We all eat, family-style, standing right where the students have plated up their assignments, poking our forks in each other’s poulets. A few of Twaler’s chef-educator colleagues wander through and taste the day’s lessons, offering their own critiques.
The cleanup begins in earnest and all chip in to hand wash, dry and deliver pots, pans and silverware to a waiting Chef Twaler. He inspects each and every piece for the smallest morsel of missed food before stowing it all away in a supply closet.
All of the classroom assignments have been completed and discussions about the big Family Day chores hashed out. Students begin to file out, done for the day. Twaler’s is only one of many active labs and classrooms that morning. One room down, some 25 students are making sausage, next to them a pastry class is in full swing, all while student-chefs ready the Fowler Dining Room for the day’s customers.

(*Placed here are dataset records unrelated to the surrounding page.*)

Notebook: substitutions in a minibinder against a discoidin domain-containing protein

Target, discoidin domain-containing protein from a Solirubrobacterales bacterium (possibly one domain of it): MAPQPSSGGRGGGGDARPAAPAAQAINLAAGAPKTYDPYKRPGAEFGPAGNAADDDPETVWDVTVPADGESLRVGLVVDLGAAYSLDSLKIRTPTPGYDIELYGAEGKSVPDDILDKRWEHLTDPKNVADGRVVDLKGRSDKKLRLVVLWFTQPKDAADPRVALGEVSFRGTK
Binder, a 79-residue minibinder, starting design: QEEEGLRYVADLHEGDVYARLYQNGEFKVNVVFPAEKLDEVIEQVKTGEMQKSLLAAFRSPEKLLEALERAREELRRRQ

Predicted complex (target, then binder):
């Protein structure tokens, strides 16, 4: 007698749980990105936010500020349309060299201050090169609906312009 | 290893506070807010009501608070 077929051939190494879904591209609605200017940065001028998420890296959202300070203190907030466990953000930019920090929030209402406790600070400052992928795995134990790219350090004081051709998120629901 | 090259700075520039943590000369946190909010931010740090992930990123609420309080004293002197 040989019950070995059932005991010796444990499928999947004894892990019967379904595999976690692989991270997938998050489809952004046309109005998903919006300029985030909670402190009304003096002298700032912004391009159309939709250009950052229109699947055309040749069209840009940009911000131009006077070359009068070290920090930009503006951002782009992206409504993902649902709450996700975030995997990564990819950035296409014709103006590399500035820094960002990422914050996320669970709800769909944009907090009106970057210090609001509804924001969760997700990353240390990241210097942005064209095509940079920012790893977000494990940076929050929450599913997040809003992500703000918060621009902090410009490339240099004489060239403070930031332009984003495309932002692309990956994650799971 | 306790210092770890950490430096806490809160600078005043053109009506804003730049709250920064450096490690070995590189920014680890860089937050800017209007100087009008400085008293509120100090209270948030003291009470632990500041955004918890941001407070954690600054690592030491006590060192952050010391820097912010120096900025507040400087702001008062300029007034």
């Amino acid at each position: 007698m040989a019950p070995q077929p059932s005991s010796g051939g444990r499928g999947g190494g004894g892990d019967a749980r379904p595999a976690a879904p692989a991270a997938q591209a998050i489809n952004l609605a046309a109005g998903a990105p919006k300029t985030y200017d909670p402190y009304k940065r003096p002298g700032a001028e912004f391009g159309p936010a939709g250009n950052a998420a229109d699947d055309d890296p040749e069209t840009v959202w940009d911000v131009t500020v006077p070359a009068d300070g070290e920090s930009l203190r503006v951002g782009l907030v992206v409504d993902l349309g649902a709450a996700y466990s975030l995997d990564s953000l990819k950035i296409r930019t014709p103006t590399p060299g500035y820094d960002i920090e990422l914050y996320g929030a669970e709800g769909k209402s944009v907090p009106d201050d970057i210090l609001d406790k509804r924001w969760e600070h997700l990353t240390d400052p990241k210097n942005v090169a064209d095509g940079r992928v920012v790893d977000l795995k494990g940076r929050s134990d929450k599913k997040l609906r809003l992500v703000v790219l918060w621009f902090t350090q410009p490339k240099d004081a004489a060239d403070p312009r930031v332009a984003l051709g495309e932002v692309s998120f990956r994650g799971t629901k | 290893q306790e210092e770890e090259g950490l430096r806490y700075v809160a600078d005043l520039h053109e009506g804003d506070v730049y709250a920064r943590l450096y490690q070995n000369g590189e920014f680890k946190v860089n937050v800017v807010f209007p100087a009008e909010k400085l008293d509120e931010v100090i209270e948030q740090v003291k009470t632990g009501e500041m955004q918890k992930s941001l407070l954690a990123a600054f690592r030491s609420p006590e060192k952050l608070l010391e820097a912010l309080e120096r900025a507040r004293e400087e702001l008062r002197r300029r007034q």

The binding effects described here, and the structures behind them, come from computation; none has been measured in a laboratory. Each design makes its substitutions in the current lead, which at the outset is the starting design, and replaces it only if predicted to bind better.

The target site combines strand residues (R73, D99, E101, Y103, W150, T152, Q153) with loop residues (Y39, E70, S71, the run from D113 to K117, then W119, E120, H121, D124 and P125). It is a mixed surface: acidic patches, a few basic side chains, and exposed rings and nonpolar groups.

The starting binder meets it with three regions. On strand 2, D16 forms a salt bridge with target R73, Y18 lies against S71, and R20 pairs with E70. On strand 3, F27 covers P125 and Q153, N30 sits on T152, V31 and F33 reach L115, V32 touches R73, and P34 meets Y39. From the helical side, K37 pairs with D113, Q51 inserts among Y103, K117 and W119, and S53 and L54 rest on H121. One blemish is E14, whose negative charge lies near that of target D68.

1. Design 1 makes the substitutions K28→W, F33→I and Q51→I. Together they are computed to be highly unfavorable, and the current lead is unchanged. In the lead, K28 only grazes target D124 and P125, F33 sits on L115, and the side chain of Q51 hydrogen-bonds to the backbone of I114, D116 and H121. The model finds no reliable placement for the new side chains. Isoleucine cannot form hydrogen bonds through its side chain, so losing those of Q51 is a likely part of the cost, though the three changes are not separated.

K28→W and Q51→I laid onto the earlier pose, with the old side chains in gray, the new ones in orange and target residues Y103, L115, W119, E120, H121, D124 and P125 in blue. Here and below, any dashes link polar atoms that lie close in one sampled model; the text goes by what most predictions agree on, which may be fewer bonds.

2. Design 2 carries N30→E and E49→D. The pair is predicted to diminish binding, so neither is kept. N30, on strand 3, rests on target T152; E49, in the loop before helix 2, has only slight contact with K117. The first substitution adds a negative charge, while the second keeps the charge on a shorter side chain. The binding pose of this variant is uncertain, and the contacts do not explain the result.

Chef Twaler carves out enough office time for a considerable amount of administrative work. While he scans his emails, we discuss his background as a transplanted Iowan, his time working in the Northeast, and how, in the mid-1990s, he decided to pursue a culinary degree of his own to further his restaurant career. “I packed up, sight unseen and moved to Charleston, where it doesn’t snow and it’s warm.” In Charleston, he began a long trek toward many culinary degrees and certifications, two from Johnson & Wales University; a BS in Food Service Management and an AAS in Culinary Arts. In 2017, he completed his Master’s in Education at the University of Kansas.
“I started as a paycheck person,” he said, “hoping my degree would just get me better pay at whatever restaurant I was working at, but as I got into it more, my passions changed.”
His office wall is adorned with some of his many awards and certifications: Modernist Plating, Sous Vide Technique, BBQ Science, Charcuterie and Charcuterie Intensive. He traveled to Berlin, Germany, to compete in the world Culinary Olympics. He’s contributed to culinary textbooks and has coached culinary teams on to international championships. He was named South Carolina Hospitality Educator of the Year in 2016. In addition to teaching Classical Foundations of Cooking at the ICI, he also teaches Kitchen Fundamentals and Cuisine of the Americas, covering the regional cuisines of the U.S., South and Central America, Mexico and the Caribbean.
With no real lunch break to speak of, Twaler, still seated at his desk, prepares for a Menu Planning class. A student, Deb Green, knocks on the door to discuss BBQ sauce in preparation for a Farmers Market. Twaler offers his advice and she moves on.
Twaler hauls his laptop and PowerPoint presentation to the ICI’s indoor amphitheater, called the Demonstration Kitchen. It seats some 75 students, but this day a very small class of five sits to listen to the lecture and take notes.
By 2 p.m. I am exhausted and I haven’t even done anything. Twaler keeps this kind of schedule up five days per week, often stopping for supplies on his way home and working nights and weekends grading and thinking about his class and students. “I don’t get to do the competition stuff as much as I used to,” he says, a bit mournfully, “but I still find a way to squeeze in a little. I really love it.”
Twaler tells me his typical day usually wraps up around 4:30, but that there’s “always something going on” that can cause his schedule to change. He leaves me with a bit of optimism about Myrtle Beach becoming a true food destination. “Charleston is 20 years ahead of Myrtle Beach in that respect,” he says, “but we can get there.”
I leave Twaler to finish his menu planning class, my box of pastries from Layers securely tucked under one arm. It’s a long, rewarding, fascinating day filled with sweet and savory memories. As I pass countless fast food joints on my way home, I think about stopping at my favorite grocery store to find something good to cook. Or, with all the fantastic restaurants in town, I could let someone else do the cooking. After all, they’re the ones who really know what they’re doing.